Miró el reloj y comprobó la fecha. Correcto, estaba en el presente. Un momento, ¿realmente ocurrió?¿no habría sido un sueño? ¡Pip, pip¡, sonó el reloj. “Joder, llego tarde al trabajo”, se dijo, y sacó una camisa limpia, se calzó, se lavó la cara y salió corriendo de su casa.

Mientras conducía no dejaba de pensar en su “sueño” y una idea le vino a la mente: conocía el nombre completo de Carla y su dirección, se acordaba perfectamente del sobre con el remitente. También sabía el año al que se había trasladado en su viaje en el tiempo, podía buscarla en la base de datos del periódico, tal vez encontrara algo sobre ella, tal vez no había sido todo un sueño. Una sonrisa se apoderó de su rostro en esos instantes.

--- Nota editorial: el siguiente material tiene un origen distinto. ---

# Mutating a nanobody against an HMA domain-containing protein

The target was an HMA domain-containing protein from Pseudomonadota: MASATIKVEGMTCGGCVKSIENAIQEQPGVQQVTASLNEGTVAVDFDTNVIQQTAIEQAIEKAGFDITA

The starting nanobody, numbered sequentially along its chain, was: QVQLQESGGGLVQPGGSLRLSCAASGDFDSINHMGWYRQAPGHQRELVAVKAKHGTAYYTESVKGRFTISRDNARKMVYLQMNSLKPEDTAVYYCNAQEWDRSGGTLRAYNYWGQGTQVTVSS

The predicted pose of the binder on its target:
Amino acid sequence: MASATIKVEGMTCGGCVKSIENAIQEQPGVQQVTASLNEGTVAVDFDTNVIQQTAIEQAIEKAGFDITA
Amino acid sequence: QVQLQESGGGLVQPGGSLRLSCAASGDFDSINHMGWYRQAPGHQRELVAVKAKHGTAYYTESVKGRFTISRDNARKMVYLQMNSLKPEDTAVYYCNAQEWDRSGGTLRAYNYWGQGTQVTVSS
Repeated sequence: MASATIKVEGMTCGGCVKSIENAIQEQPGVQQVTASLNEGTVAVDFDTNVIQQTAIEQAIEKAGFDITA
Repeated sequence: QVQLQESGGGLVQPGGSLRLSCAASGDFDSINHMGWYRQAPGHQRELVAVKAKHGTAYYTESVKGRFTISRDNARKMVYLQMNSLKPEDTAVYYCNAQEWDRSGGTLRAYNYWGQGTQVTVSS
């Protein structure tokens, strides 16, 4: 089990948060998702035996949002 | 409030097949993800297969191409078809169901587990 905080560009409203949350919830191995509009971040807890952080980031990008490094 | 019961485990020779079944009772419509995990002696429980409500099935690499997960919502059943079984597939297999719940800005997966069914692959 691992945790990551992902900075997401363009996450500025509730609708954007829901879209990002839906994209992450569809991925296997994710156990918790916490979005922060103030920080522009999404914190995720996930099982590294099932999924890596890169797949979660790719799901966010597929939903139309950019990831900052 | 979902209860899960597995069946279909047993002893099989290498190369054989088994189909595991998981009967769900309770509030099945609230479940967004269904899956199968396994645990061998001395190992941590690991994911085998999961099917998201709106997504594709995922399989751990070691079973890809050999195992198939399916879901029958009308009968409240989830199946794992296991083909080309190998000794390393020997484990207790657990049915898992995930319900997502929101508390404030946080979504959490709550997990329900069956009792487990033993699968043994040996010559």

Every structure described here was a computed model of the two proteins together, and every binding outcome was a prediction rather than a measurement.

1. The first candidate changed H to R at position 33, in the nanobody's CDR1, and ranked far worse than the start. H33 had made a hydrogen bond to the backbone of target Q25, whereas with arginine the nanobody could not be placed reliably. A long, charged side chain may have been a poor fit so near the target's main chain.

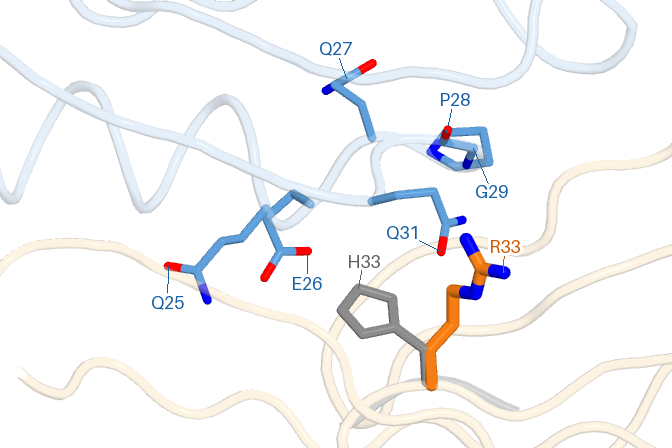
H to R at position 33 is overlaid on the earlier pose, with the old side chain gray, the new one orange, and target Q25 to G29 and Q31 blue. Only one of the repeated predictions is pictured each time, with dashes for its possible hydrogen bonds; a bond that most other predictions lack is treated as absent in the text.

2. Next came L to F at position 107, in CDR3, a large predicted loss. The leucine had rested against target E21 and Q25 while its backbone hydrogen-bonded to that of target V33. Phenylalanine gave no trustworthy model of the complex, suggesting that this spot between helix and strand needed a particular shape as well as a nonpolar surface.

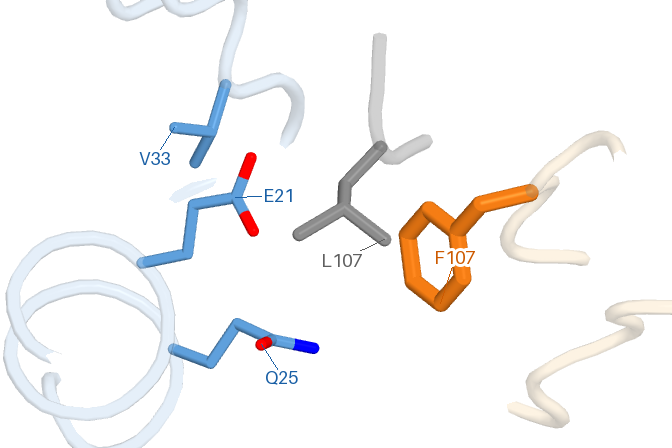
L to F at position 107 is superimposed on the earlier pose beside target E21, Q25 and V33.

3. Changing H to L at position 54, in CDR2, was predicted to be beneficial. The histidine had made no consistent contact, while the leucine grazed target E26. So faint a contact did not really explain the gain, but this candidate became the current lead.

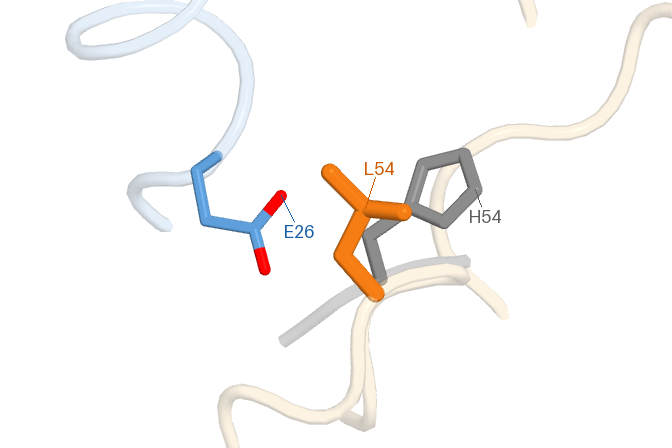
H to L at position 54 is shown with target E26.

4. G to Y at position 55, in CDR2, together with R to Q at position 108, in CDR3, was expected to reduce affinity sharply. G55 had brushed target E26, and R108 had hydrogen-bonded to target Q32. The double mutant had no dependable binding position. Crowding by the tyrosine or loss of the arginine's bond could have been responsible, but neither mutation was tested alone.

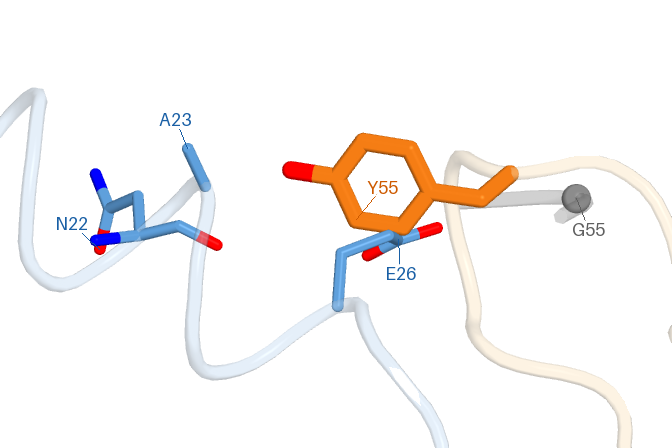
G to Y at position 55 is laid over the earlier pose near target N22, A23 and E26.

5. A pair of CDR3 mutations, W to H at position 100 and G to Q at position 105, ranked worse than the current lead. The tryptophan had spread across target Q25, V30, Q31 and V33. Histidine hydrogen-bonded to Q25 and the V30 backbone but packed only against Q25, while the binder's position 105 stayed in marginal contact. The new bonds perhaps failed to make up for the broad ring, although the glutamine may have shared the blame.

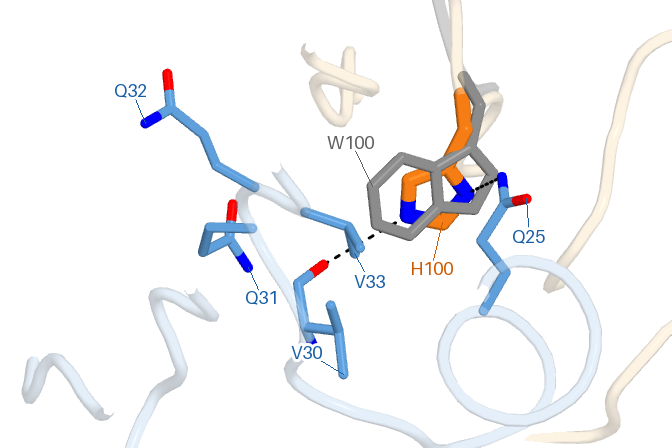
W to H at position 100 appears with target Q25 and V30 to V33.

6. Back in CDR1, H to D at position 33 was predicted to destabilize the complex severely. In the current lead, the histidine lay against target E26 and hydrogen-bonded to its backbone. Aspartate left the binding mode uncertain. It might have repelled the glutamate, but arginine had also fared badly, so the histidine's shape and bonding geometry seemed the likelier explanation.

Introdujo los datos de los que disponía en el ordenador del trabajo y un escalofrío le recorrió el cuerpo cuando pulsó la tecla “enter”. Efectivamente, allí estaba Carla. Leyó toda la información lo más rápido que pudo: murió a los 80 años, fue una de las primeras mujeres dedicadas al periodismo, fue cronista en la guerra civil y en las que le siguieron, escribió varios libros, se casó y tuvo hijos. Arturo se apoyó en el respaldo de la silla, suspiró y pensó que al final ella había conseguido su sueño.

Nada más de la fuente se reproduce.